:: Items listed in a dataset ::
**********

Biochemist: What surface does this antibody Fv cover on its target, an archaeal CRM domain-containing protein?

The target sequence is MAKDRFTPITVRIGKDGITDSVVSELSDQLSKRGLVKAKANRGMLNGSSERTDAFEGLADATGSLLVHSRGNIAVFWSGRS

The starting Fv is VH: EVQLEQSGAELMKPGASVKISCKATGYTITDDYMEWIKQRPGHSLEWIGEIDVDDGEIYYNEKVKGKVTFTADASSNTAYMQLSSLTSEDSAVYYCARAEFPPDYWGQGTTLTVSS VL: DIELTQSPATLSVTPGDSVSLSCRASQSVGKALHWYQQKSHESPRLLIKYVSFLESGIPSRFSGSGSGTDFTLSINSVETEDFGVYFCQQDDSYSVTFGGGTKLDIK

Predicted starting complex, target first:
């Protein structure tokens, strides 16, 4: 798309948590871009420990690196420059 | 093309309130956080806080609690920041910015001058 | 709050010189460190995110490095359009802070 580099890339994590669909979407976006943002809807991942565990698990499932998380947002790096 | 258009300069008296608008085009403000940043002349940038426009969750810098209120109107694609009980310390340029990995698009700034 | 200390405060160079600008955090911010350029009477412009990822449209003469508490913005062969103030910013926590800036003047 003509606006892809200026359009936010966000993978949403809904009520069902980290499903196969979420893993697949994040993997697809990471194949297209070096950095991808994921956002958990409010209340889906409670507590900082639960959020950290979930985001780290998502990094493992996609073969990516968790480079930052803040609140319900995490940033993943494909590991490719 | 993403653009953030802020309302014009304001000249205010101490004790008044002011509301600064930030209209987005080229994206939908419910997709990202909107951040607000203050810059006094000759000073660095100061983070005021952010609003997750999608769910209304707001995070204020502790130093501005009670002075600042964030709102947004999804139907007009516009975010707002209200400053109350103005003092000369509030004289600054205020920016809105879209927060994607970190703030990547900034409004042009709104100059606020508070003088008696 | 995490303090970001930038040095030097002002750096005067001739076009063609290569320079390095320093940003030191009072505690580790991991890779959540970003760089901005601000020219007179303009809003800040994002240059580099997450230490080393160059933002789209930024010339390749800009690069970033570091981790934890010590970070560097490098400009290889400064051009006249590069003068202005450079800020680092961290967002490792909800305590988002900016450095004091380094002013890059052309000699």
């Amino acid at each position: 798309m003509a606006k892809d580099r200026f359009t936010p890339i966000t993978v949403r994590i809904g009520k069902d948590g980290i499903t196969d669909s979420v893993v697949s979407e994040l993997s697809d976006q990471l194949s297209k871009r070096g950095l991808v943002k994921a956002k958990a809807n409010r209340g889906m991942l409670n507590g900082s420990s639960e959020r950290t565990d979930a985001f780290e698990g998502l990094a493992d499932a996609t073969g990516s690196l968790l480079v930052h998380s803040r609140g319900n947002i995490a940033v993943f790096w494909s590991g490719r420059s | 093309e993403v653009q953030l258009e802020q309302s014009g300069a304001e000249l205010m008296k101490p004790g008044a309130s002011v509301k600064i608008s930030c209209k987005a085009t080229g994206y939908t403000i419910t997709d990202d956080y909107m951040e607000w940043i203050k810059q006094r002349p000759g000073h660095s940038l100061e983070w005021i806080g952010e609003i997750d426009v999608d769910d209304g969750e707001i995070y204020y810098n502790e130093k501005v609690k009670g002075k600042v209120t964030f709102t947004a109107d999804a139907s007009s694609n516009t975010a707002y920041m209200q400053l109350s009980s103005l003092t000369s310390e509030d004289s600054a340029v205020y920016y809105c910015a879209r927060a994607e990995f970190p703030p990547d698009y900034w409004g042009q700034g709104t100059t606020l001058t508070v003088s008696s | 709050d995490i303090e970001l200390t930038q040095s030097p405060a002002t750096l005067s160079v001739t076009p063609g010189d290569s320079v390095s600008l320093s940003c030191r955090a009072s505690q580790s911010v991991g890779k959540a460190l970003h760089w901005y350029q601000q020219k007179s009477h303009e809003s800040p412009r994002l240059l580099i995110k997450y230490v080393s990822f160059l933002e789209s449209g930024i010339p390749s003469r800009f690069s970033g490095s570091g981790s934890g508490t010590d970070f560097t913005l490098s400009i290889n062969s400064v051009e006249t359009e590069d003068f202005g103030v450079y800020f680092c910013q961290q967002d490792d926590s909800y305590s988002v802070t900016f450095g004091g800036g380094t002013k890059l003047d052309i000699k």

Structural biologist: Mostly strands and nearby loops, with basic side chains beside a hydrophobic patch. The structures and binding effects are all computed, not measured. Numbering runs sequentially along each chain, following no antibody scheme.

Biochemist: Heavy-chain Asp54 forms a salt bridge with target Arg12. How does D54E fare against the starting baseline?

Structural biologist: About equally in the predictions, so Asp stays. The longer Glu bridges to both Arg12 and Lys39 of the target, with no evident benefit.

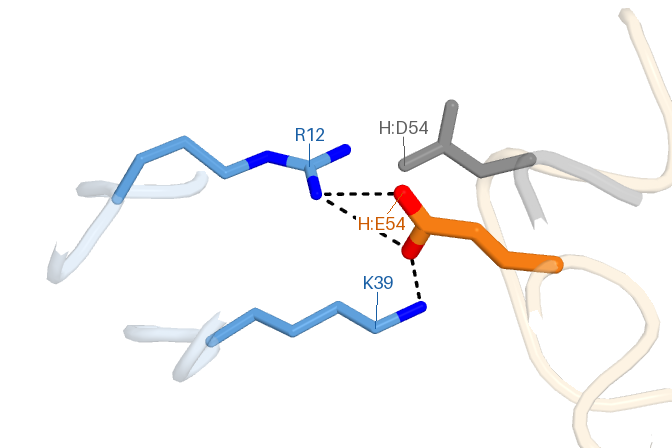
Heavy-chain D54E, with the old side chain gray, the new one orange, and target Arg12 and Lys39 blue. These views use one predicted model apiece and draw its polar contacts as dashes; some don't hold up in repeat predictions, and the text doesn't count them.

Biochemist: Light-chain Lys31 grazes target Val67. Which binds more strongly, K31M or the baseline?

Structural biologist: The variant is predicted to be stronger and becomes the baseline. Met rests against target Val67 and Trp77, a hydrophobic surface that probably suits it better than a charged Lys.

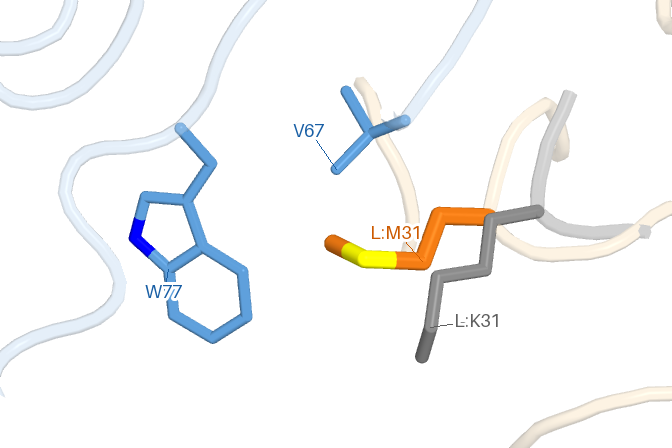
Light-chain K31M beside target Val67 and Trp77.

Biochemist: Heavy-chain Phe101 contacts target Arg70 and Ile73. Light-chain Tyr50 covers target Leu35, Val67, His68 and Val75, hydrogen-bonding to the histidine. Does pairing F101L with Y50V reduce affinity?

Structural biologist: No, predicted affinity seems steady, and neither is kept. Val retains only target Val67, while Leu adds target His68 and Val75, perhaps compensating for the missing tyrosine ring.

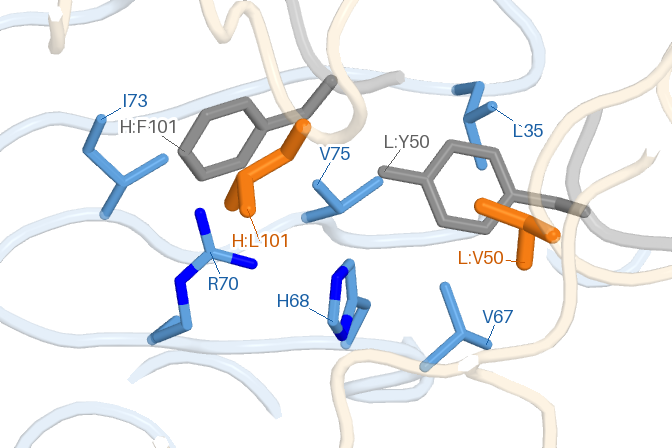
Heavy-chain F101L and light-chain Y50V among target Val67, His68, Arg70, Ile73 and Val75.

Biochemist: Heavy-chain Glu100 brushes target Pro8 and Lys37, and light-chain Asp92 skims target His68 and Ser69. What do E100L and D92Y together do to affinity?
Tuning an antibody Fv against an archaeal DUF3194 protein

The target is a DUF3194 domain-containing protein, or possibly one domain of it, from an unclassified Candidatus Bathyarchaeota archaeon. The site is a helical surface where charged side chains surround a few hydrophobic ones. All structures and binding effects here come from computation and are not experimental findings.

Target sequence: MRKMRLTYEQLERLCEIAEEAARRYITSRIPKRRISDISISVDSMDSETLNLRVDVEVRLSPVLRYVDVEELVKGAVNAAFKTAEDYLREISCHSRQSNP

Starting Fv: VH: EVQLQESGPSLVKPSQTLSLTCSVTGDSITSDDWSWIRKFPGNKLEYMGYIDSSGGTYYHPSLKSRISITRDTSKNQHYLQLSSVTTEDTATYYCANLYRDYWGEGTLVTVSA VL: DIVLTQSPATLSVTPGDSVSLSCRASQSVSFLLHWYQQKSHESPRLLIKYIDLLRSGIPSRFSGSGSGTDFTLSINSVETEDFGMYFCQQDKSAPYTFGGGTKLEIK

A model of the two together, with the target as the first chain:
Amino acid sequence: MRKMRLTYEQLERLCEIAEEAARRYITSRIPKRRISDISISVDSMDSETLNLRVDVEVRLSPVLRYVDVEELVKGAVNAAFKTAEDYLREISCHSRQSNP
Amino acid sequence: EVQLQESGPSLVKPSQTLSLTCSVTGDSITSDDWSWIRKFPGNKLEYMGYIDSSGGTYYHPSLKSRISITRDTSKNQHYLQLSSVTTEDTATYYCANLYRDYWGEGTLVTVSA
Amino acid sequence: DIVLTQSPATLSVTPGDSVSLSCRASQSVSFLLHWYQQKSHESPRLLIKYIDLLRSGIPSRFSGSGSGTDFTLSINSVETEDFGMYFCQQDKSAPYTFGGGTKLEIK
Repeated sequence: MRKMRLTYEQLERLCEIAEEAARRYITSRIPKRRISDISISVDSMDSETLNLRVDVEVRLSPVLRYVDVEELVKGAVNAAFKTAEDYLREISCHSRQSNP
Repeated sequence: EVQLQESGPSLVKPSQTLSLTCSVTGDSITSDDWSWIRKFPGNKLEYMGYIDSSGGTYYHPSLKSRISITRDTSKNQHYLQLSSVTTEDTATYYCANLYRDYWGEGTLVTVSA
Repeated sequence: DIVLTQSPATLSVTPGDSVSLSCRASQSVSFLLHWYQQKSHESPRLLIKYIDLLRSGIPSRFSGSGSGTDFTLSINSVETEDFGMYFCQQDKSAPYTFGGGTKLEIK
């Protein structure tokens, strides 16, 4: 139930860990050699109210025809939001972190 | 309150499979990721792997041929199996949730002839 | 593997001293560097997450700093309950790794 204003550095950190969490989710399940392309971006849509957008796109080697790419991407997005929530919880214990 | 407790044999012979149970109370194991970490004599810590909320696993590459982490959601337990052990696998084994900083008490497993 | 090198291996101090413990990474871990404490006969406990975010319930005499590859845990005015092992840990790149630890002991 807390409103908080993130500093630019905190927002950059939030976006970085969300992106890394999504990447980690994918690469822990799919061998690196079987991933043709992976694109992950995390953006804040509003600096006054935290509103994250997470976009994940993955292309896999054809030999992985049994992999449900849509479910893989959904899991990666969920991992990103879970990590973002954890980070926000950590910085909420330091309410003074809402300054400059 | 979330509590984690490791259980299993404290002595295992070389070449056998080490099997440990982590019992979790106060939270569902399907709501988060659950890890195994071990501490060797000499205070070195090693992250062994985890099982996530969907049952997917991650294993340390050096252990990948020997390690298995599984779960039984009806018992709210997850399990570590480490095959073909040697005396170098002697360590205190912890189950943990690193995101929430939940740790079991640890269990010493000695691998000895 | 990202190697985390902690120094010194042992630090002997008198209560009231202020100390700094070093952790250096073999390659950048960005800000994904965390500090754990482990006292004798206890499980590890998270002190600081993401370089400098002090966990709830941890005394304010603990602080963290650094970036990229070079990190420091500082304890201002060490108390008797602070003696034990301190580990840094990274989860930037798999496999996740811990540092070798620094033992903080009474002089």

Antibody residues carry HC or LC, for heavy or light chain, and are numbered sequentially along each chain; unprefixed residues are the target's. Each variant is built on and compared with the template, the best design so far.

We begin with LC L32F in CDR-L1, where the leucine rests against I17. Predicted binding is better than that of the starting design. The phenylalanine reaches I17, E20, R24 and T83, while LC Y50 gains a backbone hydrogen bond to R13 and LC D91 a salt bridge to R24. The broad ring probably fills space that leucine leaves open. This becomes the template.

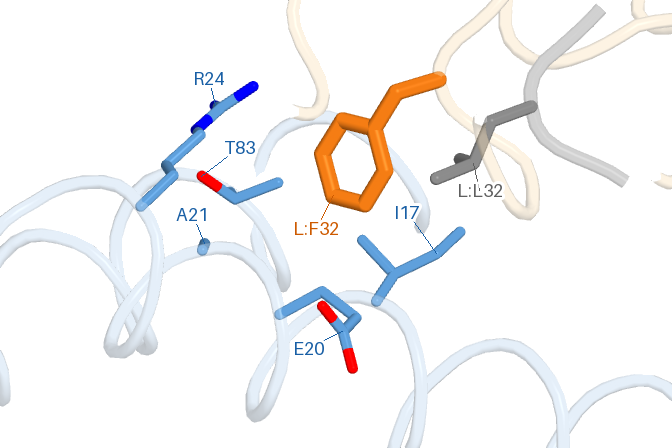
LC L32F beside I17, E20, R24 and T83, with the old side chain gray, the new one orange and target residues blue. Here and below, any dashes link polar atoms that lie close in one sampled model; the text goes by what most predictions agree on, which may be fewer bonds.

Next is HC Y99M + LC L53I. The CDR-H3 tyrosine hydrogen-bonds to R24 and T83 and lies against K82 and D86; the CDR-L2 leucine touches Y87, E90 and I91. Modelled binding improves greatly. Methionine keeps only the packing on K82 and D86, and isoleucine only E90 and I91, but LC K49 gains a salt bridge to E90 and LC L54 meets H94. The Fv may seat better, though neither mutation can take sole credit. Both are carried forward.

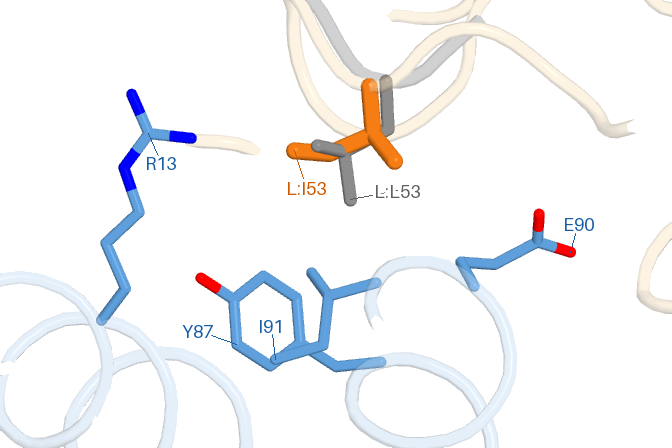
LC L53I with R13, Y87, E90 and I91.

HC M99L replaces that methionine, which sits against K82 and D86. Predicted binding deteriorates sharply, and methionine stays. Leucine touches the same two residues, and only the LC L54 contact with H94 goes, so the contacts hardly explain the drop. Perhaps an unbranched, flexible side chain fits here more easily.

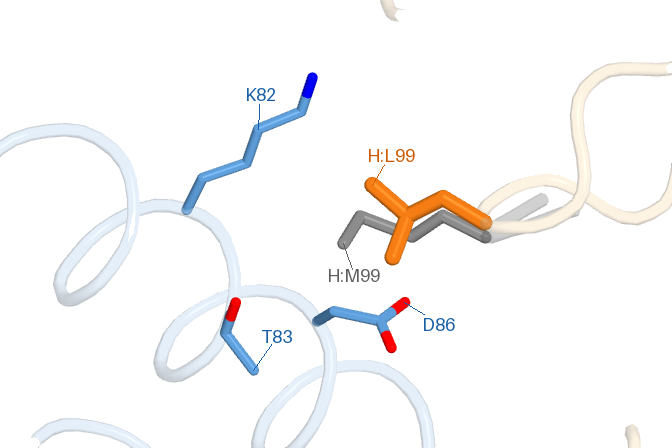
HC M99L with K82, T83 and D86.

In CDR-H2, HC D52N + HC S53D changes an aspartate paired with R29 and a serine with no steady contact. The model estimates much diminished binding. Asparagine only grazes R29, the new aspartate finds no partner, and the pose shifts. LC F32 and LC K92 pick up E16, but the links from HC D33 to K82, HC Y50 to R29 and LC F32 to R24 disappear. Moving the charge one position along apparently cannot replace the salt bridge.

**********

:: ABOUT THIS EXERCISE ::
Filter the entries by the string "variant" and copy each matching line.

:: YOUR SOLUTION ::
Structural biologist: The variant is predicted to be stronger and becomes the baseline. Met rests against target Val67 and Trp77, a hydrophobic surface that probably suits it better than a charged Lys.
Antibody residues carry HC or LC, for heavy or light chain, and are numbered sequentially along each chain; unprefixed residues are the target's. Each variant is built on and compared with the template, the best design so far.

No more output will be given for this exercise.